A mountain of folds: triangle zone in the fold-and-thrust belt of the External Pamir, Kyrgyzstan

Triangle zones are thrust sheets or stacks of thrust sheets underlain by foreland-directed thrusts and overlain by a kinematically linked “passive” roof thrust - a backthrust - directed towards the hinterland. They are not uncommon in thin-skinned fold-and-thrust belts. Most triangle zones are known from seismic data and drilling. We describe a km-scale example exposed on a flank of the Altyn Dara valley near the thrust front of the Pamir mountains in Kyrgyzstan. The External Pamir is a high-level thrust belt built from non-metamorphic strata of Permian to Neogene age. It is bounded on its internal, southern side by the Main Pamir thrust with metamorphic rocks in its hanging-wall and in the north by the Pamir Frontal thrust which juxtaposes it with undeformed foreland strata of the Alai valley.

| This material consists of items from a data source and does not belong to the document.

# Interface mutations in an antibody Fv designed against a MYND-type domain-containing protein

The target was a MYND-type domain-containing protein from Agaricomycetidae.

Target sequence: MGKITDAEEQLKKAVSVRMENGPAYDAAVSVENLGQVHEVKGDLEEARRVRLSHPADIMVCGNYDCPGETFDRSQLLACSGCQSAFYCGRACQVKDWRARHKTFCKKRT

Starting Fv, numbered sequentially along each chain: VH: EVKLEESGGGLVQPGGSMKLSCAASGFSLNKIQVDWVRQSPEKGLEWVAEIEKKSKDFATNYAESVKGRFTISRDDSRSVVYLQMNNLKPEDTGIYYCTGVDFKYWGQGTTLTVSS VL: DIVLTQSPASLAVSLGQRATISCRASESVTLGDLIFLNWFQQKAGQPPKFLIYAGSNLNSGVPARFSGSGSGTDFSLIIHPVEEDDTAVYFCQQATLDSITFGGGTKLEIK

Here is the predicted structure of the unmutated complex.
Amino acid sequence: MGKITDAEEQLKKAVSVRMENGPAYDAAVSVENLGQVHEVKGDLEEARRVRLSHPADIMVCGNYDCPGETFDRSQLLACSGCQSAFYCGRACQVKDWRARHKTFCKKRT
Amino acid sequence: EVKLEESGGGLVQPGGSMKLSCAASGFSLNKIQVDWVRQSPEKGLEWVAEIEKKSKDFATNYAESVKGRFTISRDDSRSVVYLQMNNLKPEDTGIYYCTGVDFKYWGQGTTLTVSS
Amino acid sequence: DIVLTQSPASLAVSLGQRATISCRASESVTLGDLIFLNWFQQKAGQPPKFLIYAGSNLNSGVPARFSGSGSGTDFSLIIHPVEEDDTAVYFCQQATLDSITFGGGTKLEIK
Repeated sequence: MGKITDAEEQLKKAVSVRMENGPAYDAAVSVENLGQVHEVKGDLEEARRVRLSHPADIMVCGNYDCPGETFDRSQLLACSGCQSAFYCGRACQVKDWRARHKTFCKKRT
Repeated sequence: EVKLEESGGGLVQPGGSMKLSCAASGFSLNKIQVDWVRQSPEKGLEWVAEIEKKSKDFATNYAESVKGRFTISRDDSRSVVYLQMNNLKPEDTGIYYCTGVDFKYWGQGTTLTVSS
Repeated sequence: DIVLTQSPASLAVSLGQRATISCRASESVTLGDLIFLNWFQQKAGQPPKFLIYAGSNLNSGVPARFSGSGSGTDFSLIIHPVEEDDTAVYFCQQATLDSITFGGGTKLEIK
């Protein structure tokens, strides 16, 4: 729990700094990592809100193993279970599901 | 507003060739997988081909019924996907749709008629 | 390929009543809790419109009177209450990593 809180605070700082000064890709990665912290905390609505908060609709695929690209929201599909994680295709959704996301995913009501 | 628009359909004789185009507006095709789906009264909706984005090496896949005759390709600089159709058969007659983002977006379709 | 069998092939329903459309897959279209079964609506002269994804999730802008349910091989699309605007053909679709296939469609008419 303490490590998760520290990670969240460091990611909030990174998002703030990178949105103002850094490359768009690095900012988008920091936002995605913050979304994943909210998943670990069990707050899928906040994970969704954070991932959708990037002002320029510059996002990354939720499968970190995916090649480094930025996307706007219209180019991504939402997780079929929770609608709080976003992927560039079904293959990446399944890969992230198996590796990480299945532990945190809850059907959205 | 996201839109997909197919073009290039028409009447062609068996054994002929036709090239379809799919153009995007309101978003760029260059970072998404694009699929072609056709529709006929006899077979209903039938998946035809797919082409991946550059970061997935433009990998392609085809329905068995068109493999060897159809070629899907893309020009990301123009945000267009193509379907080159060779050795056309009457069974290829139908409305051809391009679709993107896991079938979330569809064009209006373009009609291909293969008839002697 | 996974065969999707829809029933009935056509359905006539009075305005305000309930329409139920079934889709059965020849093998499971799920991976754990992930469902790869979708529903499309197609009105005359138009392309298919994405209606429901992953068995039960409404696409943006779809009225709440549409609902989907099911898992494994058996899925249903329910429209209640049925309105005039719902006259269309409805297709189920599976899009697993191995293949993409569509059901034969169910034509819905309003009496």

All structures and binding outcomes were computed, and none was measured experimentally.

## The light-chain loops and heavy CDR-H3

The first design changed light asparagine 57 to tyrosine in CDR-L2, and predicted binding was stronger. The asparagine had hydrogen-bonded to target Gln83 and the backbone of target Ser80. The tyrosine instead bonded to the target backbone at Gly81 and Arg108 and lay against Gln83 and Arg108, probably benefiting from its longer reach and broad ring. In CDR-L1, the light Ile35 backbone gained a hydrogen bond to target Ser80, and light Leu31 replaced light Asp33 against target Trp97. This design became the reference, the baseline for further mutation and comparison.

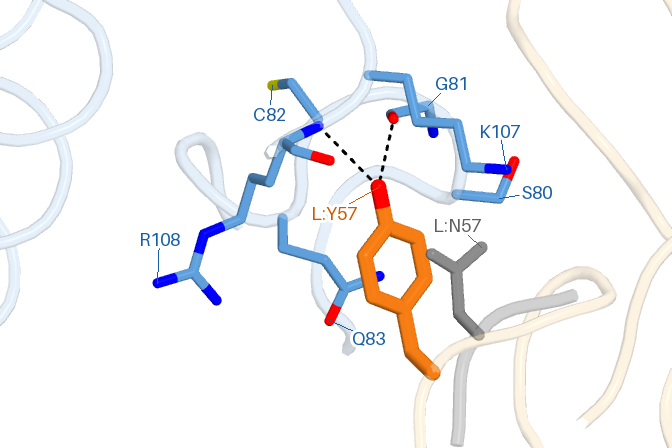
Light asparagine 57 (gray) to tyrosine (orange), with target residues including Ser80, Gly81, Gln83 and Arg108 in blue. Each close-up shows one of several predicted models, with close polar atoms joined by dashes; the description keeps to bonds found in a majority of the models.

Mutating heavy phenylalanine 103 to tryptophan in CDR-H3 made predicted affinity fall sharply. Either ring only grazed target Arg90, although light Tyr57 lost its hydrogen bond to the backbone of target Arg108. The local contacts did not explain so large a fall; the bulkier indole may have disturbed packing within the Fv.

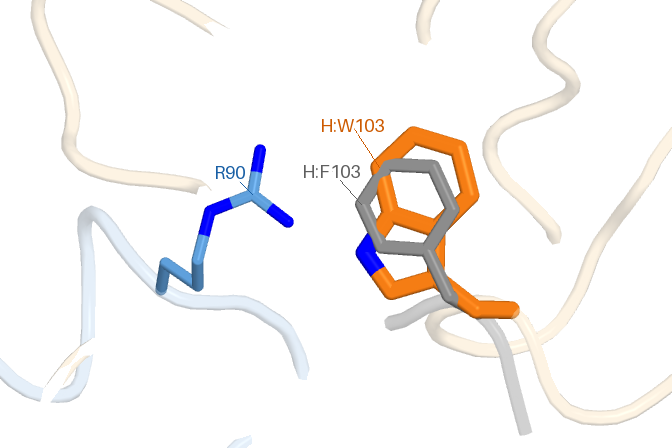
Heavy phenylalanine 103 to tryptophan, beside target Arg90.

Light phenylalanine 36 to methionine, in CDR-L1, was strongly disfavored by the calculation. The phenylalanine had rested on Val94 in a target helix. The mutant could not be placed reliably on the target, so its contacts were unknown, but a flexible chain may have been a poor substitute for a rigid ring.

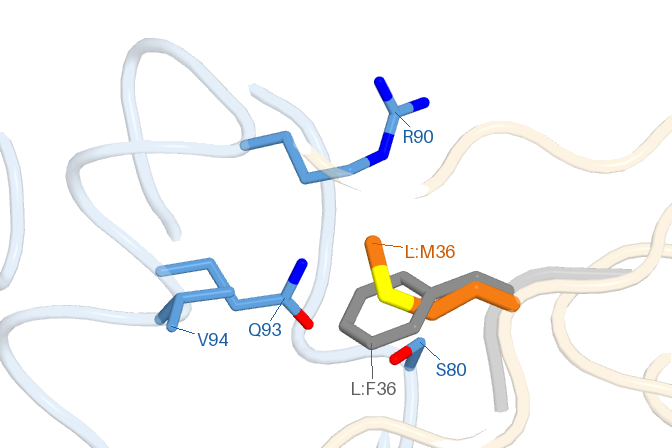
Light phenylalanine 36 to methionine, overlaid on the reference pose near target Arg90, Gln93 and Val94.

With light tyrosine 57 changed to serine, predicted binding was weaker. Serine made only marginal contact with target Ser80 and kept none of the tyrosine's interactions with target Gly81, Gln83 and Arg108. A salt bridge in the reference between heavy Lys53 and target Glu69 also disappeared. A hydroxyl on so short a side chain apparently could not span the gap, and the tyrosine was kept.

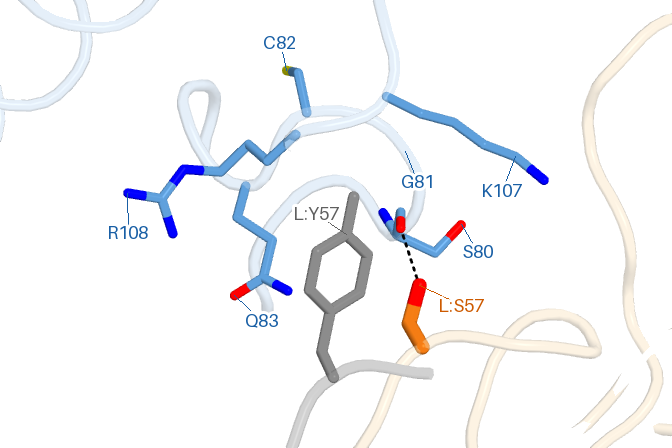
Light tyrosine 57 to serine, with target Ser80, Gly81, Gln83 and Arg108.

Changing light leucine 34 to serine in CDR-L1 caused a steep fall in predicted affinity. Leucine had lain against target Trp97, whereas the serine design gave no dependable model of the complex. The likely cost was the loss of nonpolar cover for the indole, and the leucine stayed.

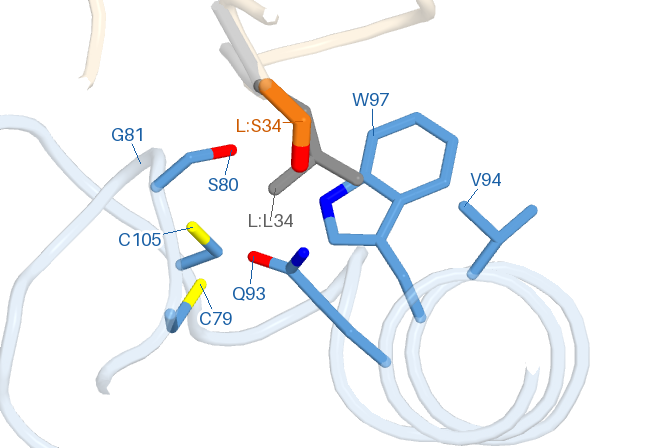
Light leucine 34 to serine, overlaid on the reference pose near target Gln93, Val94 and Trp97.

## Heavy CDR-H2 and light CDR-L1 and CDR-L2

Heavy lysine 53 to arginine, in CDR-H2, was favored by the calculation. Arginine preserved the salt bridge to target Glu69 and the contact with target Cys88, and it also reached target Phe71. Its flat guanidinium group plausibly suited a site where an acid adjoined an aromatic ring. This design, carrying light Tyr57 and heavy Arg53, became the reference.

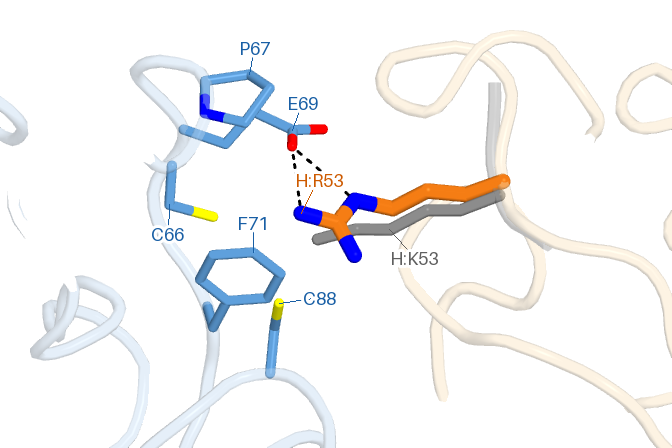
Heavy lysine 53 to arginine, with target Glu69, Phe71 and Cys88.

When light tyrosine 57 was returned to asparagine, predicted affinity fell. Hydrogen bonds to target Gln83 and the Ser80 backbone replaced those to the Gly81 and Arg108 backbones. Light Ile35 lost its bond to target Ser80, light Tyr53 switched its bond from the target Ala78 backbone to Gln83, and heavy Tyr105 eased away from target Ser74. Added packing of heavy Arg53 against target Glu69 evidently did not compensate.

The triangle zone has formed where the basal detachment of the External Pamir ramps up from Lower Cretaceous redbeds into a succession of Upper Cretaceous marine pelites with a few intercalated limestone horizons. The strongly deformed Upper Cretaceous strata are contained between a north-directed thrust and a south-directed backthrust, both of which carry Lower Cretaceous rocks in their hanging-walls. In stark contrast to classical models, the core of the triangle zone is occupied by a bundle of essentially unfaulted, isoclinal upright folds. The subvertical axial planes diverge slightly upwards and changing elevations of the synclinal troughs suggest an anticlinorium. This structure is exposed over a vertical distance of 1 km in the steep flank of Pik Sverdlova. The folds involve four shaly packages and three limestone horizons. The initial total thickness of this succession was about 500 m. A strong slaty cleavage is developed in the shales, but the limestones do not show marked thickness variations between the long, straight fold limbs and the tight but rounded hinges. Assuming negligible penetrative strain in the limestones, unfolding the sinuous bed length suggests 10 km of horizontal shortening accommodated by folding.

Its overall geometry suggests that the triangle zone originated as a wide zone of detachment folding above a thrust fault propagating at the base of the weak Upper Cretaceous shales. The strong contraction may indicate some kind of buttress towards the foreland such as a syndepositional fault against which the Cenomanian-Turonian succession thinned or terminated, or the backthrust itself if it initiated early on. At any rate, the highly shortened bundle of folds was at some point bypassed along a deeper detachment in Lower Cretaceous strata into which the backthrust merges.

The internal structure of the Pik Sverdlova triangle zone would be difficult to image by conventional seismic techniques. Vertical drilling would also be unlikely to fully reveal the folded architecture. We speculate that in many triangle zones folding may be a more important mechanism than incorporated in the prevailing thrust-stacking models.